Je me souviens de cette insomnuit. Tu avais déjà lu et encensé quelques-unes de mes publications facebookiennes. Je t’ai fait décrypter ce triptyque hallucinatoire en alexandrins, complètement foutraque, lui-même inspiré d’un triptyque de Bosch, « Le Jugement dernier ». Alors tu m’as demandé d’où je sortais. Martelé du dedans par ton cœur-citadelle, j’ai murmuré très fort : « Peut-être pas du même ventre, assurément du même néant. » Et j’ai découvert l’homme derrière le sempiternel-insomniaque-increvable écrivain. Car tu n’es pas Poète, mon Pierre, tu es Poème, et tes romans les plus puissants, dont « Marat ne dort jamais » (lui non plus), portent la marque d’un lyrisme à fleur de mots, tantôt fulgurant, tantôt spleenétique et poignant. Car tu n’es pas Poète, mon Pierre, tu es Amour, dans tes abandons, tes épanchements, tes hardiesses et tes débordements. Non pas un homme de trop, à la Tourgueniev, mais un homme du trop, de l’excès. En cela il est bien possible que nous soyons nés sous la même étoile, jusqu’à l’aveuglement scintillante et rouge de non-humaine hémoglobine.

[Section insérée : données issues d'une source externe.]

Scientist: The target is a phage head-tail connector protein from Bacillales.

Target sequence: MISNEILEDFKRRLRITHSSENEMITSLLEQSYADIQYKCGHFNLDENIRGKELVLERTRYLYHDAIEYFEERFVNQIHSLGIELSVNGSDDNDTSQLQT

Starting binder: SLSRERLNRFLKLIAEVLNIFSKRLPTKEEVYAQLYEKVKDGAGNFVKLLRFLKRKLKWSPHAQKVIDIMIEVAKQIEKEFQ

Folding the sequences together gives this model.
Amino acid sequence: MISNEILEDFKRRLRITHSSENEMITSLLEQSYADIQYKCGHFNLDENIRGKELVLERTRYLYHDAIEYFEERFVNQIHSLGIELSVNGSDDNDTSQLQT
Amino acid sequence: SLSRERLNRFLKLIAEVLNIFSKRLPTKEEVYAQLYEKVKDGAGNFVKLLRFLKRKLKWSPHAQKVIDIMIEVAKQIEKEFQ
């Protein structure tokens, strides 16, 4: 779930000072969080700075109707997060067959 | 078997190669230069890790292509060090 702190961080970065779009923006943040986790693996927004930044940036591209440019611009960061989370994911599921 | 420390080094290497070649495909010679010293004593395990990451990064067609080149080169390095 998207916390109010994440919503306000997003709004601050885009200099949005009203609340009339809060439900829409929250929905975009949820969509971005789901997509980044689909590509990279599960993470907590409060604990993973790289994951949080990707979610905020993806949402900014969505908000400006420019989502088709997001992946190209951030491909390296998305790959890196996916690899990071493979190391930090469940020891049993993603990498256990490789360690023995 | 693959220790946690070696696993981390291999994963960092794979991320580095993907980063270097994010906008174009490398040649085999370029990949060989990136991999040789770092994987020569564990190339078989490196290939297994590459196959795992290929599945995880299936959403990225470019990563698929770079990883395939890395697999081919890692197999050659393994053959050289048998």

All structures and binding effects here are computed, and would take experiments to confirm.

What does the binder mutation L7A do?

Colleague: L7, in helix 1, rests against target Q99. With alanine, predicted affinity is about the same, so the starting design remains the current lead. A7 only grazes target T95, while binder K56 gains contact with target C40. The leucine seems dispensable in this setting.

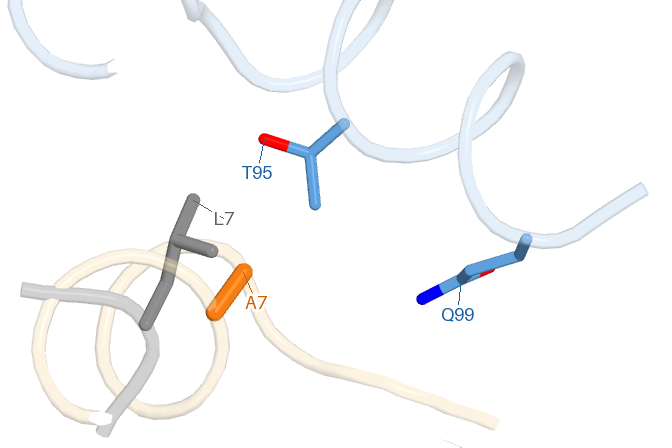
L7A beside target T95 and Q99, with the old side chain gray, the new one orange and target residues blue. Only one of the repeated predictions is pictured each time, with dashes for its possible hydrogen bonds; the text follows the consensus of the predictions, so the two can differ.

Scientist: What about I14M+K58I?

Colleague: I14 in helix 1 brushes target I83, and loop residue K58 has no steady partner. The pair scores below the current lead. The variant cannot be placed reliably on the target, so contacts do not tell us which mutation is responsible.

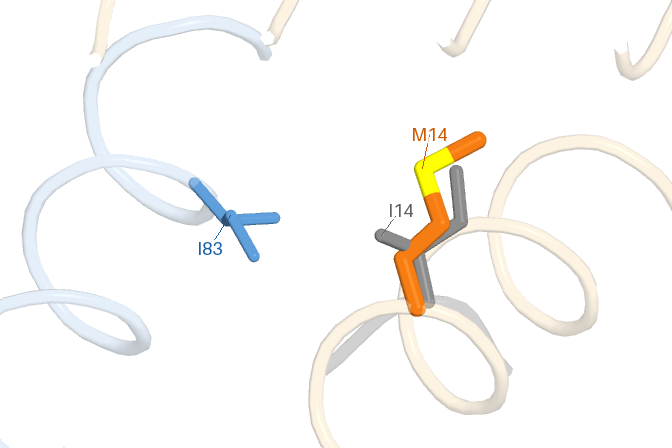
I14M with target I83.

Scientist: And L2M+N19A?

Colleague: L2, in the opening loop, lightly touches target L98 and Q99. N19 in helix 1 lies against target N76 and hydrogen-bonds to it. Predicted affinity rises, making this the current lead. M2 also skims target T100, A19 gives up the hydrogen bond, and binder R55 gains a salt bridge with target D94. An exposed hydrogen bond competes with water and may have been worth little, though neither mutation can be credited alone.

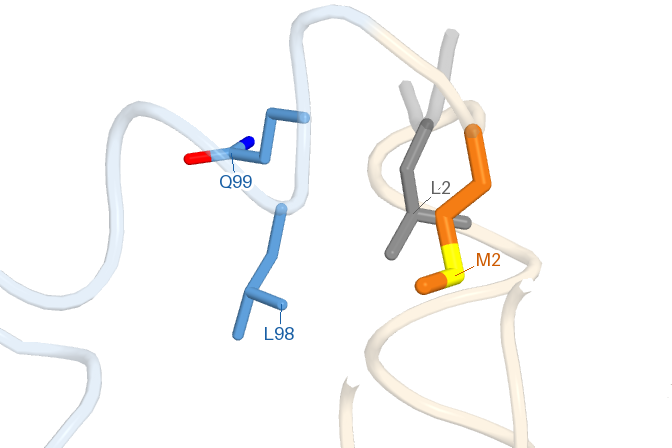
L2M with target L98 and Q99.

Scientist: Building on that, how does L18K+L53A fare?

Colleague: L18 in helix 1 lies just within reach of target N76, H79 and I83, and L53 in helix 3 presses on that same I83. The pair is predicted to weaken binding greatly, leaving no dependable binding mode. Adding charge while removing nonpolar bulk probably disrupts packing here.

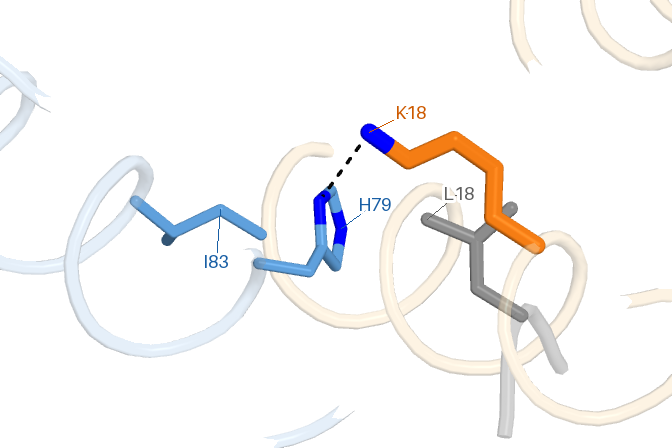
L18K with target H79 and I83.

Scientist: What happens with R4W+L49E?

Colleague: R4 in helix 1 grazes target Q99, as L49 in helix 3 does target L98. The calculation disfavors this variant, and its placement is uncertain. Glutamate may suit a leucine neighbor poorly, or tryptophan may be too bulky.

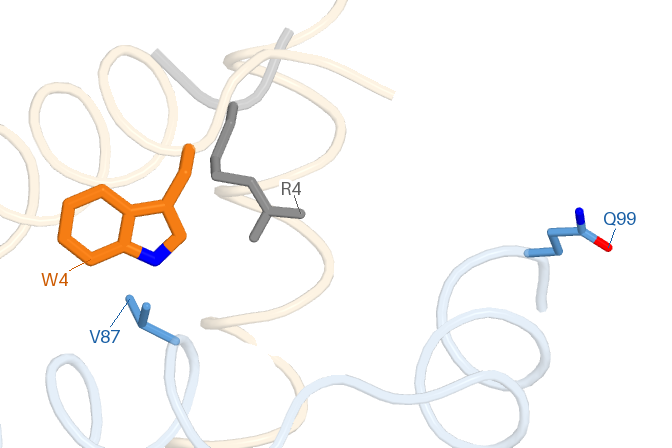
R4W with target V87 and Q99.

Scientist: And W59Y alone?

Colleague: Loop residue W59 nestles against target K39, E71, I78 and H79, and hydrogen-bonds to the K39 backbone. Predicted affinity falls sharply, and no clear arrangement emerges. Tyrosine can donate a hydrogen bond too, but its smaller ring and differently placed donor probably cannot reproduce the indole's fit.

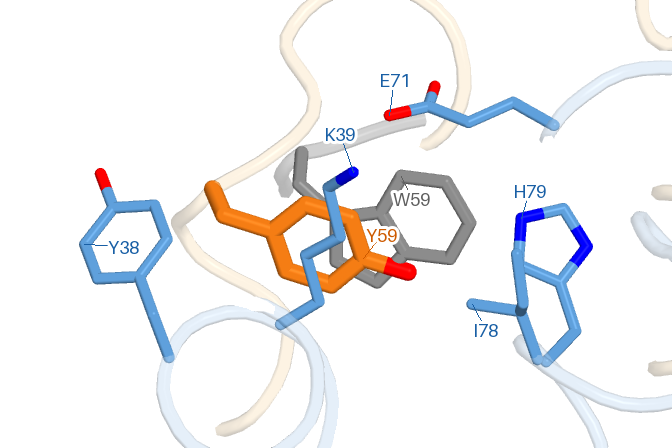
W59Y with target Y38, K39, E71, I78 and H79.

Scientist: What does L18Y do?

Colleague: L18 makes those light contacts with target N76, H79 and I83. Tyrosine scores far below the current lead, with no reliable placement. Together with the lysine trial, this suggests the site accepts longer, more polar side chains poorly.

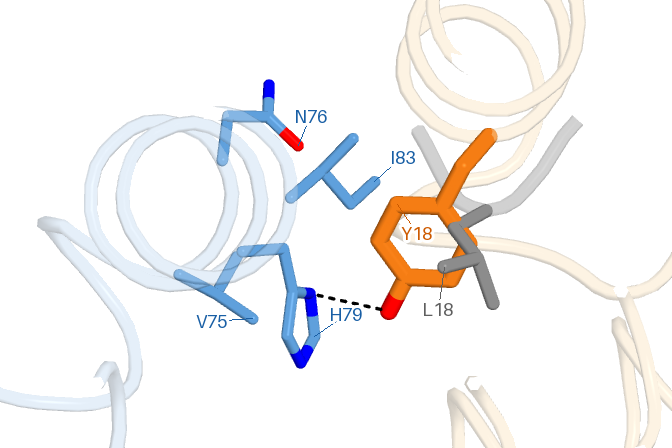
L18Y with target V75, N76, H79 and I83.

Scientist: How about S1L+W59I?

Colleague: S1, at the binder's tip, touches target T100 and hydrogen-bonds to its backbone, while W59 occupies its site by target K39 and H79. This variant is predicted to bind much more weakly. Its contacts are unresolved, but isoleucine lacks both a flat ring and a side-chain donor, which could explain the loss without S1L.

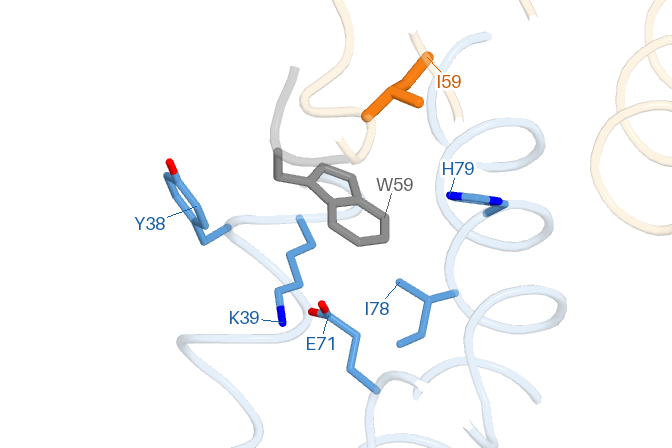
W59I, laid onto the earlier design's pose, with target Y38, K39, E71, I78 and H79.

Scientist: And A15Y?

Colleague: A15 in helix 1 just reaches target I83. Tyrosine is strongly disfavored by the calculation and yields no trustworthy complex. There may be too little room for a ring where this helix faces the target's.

J’ai suivi, dans l’ombre, dans ton ombre, toi qui affectionnes tant Desnos, ton entreprise un peu folle et narcissique pour le simple passant virtuel, mais diablement touchante et salvatrice pour celui qui, comme toi, est possédé par les mots et leur puissance évocatrice : écrire chaque jour un poème. Voilà qui est fait, mon Pierre. « Presque un rêve » aura bientôt assez d’épaisseur pour être lu, échangé, partagé, relu, biffé, corné, rangé dans un coin puis repris, par je ne sais quelle soirée trop obscure pour être envisagée sans cette lumière qui se répand dans les roulements sonores du compagnon de Verlaine et de Salabreuil.

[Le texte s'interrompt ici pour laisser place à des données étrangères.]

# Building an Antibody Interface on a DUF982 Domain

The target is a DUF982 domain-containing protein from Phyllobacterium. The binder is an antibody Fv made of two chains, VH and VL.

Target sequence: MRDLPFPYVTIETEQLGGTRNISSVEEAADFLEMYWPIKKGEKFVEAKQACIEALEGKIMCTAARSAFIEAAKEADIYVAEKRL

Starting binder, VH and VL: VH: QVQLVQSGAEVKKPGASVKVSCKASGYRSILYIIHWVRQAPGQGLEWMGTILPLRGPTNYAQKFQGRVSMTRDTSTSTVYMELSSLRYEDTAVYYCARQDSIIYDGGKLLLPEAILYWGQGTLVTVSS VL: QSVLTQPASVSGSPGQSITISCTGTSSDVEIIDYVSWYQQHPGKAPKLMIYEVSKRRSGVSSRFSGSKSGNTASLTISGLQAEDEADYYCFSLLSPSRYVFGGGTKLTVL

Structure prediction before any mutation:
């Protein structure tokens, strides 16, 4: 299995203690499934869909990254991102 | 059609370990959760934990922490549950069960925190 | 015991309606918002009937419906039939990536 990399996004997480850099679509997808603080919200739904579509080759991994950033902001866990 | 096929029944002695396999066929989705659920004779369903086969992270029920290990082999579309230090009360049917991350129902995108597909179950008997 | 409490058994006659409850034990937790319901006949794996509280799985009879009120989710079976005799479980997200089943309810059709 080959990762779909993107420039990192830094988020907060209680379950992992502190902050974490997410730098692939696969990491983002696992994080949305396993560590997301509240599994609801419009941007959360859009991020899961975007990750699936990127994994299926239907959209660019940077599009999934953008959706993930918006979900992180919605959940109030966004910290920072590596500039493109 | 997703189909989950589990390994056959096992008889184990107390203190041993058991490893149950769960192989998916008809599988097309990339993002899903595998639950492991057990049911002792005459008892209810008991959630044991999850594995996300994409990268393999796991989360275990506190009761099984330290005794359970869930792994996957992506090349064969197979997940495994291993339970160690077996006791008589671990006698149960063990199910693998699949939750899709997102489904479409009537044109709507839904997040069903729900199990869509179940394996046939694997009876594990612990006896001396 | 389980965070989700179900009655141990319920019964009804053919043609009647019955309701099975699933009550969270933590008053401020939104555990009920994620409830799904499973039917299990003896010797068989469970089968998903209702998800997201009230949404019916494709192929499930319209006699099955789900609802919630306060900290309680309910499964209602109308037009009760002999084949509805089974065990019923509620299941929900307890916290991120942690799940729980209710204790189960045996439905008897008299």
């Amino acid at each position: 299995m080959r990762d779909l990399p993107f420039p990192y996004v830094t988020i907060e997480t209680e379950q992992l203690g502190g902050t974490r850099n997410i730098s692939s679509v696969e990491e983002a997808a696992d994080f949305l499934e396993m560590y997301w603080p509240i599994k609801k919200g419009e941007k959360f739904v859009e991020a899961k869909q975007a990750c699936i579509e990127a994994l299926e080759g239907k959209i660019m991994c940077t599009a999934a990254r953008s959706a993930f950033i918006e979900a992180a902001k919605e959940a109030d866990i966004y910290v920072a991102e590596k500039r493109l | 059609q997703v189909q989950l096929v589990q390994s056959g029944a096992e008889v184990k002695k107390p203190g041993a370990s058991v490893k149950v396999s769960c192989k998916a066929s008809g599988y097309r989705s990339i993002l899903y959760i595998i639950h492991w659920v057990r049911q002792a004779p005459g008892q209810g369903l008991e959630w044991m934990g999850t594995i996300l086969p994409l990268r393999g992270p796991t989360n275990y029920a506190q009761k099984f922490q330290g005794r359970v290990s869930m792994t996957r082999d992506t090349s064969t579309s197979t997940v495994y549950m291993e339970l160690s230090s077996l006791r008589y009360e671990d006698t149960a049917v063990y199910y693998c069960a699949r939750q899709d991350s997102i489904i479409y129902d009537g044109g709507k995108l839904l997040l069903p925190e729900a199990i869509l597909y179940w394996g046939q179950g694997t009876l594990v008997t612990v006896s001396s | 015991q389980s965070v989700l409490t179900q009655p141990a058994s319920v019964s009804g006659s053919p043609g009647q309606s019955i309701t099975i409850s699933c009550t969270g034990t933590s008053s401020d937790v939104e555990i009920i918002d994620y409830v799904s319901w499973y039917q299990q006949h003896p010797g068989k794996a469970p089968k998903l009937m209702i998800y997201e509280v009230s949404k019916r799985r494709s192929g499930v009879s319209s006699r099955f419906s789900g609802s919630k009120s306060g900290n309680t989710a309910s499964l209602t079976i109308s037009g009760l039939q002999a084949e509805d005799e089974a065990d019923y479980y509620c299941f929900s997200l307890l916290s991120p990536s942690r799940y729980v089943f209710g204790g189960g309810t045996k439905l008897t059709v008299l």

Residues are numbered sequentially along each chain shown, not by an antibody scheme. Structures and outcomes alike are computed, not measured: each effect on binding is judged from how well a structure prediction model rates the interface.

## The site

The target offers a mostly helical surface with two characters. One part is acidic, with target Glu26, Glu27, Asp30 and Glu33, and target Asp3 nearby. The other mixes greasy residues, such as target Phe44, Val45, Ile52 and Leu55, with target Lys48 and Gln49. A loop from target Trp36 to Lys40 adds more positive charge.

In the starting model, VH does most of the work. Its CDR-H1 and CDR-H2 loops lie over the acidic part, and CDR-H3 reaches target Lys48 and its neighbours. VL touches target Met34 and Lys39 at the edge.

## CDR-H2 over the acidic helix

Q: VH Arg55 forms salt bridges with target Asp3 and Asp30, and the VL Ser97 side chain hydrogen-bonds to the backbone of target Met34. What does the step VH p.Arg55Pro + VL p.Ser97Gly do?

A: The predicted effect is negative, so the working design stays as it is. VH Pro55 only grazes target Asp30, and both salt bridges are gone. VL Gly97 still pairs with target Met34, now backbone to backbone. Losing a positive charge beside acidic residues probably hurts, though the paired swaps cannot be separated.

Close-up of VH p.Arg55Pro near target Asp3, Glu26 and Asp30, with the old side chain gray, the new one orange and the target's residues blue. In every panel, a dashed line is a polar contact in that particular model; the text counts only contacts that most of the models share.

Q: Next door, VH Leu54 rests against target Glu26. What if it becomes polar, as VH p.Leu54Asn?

Tu m’as fait le plus grand des honneurs en acceptant de me préfacer, avec cette chaleur et cette générosité qui te caractérisent, tout enthousiasmé de constater que non, décidément non, la jeune génération n’avait rien perdu de son avant-gardisme, et que l’on pouvait encore s’élancer de presque rien pour s’élever à hauteur d’auteur. Et lorsque j’ai préfacé ton Oiseleur, après moult péripéties, ce n’est pas l’oraison funèbre d’un chantre finissant que j’ai voulu coucher sur le papier, comme s’il s’agissait d’un linceul ou d’un drap d’hôpital, mais bel et bien l’hommage d’un jeune homme à son contemporain, le plus grand de ses contemporains, le plus cher à ses yeux, le plus sensible à sa fibre poétique.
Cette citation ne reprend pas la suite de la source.